PRAYERlife: Aw, Come on! Prayer Walk at 6.30 a.m.?

with No Comments

Dee-dee- dee-dee!

The alarm clock rings as usual at 5.30 a.m. Edmund gets up to switch it off and gets ready.

I get up at 5.45 a.m., and I let David sleep a little more, and shake him awake at 6 a.m. We always make it in time for the 6.30 a.m. prayer walk in different housing areas around the Faith Methodist Church (FMC), Kuching.

A few years ago, young David asked me why we had to join the prayer walk. He said that we could pray at home, and that God was omnipresent.

I replied, “If I don’t join the prayer walk, I definitely would not be praying for half an hour.”

FMC started the Saturday morning prayer walk in March 2015. When the prayer walk made its round to Taman Seng Goon 2-3 months later, I “got onto the train” and stayed on. That morning I wore a yellow dress and a pair of sandals, and walked 5 minutes to Boulevard Jaya car park (it had since been demolished and new construction was taking place) to join the group led by Rev Pau and Rev Poh. Dingo, my neigbhour’s dog walked with me (it has since died, during Awam Muharram two years ago). Since then I have learnt that it is more suitable to wear exercise gear. I have also committed some of the recommended prayers to heart – those days the church office printed prayer slips so that we knew what to pray for as we walked past the houses and dropped evangelistic tracts in some letter boxes.

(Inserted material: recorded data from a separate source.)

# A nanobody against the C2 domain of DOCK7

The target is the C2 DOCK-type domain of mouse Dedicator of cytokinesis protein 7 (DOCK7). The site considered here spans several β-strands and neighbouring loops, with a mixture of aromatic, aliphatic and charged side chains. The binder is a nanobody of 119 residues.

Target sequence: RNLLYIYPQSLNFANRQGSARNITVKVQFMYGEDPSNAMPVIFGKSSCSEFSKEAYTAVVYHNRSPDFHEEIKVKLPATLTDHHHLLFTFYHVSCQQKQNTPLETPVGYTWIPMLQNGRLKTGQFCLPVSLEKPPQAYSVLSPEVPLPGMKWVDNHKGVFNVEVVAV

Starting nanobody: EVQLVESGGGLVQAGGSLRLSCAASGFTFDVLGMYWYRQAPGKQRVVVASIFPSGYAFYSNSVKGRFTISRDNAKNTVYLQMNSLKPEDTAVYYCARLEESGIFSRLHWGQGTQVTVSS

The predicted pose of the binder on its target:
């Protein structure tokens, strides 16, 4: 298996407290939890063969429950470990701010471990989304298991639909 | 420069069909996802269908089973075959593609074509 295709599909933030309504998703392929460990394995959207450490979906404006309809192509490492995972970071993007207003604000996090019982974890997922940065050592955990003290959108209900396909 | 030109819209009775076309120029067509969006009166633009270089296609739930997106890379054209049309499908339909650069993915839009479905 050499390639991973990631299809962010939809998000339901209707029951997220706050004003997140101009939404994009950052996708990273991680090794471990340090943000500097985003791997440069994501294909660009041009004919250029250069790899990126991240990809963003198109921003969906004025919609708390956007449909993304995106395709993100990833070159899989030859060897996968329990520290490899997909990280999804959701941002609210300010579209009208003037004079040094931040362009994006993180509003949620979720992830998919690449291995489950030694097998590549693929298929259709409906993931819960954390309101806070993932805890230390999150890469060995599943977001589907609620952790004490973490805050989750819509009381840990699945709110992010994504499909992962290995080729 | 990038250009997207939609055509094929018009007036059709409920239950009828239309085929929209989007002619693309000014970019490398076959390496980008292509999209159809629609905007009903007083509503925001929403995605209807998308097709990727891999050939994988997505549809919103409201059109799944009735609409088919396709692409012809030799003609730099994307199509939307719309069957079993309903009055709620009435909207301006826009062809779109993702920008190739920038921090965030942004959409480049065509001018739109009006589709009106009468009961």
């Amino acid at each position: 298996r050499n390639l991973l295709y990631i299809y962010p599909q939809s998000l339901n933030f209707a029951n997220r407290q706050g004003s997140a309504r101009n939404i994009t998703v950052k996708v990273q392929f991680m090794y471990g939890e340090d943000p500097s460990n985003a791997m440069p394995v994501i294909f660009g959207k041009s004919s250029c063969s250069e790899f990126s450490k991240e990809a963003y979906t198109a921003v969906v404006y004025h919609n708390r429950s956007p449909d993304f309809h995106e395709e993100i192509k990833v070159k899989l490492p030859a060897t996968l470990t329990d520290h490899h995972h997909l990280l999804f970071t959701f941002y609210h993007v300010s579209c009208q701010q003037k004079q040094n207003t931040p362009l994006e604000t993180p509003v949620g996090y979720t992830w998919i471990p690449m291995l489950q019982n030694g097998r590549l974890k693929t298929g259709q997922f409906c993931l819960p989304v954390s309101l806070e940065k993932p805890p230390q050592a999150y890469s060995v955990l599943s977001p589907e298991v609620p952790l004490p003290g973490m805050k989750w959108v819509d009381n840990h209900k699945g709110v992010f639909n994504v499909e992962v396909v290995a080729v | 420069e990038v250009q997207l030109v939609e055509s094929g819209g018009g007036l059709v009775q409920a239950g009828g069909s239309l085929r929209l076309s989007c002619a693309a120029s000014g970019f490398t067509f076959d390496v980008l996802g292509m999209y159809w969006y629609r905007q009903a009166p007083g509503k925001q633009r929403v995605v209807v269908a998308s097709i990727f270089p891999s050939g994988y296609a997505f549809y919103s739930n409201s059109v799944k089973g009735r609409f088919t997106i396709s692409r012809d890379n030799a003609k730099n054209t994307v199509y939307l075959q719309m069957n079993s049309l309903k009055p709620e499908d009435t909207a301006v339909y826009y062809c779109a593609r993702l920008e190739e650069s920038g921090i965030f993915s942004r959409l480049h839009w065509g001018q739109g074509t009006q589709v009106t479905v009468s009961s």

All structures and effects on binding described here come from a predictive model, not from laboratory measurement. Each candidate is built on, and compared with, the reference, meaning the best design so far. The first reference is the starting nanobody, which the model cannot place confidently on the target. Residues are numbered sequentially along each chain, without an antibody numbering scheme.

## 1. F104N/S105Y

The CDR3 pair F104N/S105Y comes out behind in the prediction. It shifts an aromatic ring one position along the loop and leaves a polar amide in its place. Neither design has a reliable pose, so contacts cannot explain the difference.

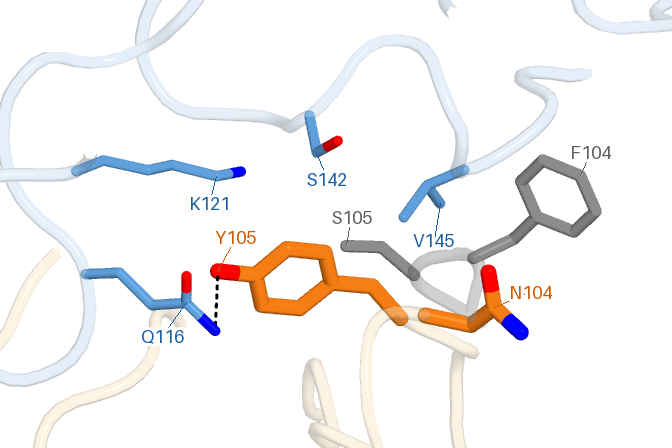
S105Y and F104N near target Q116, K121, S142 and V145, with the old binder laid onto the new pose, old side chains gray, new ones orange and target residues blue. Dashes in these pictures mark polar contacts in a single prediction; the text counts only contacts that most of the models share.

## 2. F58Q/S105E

When my son first joined the prayer walk in 2015, he was 10. At that time, he suffered muscle aches in his sides even before the end of the 30-minute walk. In his words, “luckily the problem subsided after a few months” – because I never asked him if he would like to stop, and he never asked to do so. Thank God, he does not have to be dragged out of bed or else I might have pitied him and let him sleep in. I thank God indeed that He has made it easy for my family to walk and pray for the neighbourhood together.

Actually our Saturday feels incomplete now when Saturday prayer walk is called off – which is very seldom, but once because of Chinese New Year, I think. In fact, the 6.30 a.m. walk takes place so early that it does not affect our other activities on Saturday, if they are any. Once I have even gone for the walk, gone home for a shower, and arrive in time to give a whole-day workshop in Politeknik (Matang) at 9 a.m.

For me, the best thing after more than 200 walks around the various housing areas (in more than 4 years is this) – when I look at the houses, I almost involuntarily pray for the people inside. It is like Pavlov’s dog reaction. First, the dog salivated because it saw food , a natural behaviour. Then Pavlov rang a bell whenever food was presented to the dog. After a while, the dog salivated at the sound of the bell although there was no food presented.

You ask how I can pray if I am concentrating on driving. Well, my husband drives most of the time. So when I look at the houses going past, I sometimes pray for the people inside – just like what I do in prayer walk. For Christians to do God’s will on earth, and for God to loosen our tongues so that we can speak forth His word with as much enthusiasm as when we talk about new eating places. For non-Christians to know that Jesus Christ is the way, the truth and the life, and that no one comes to the Father except through Him.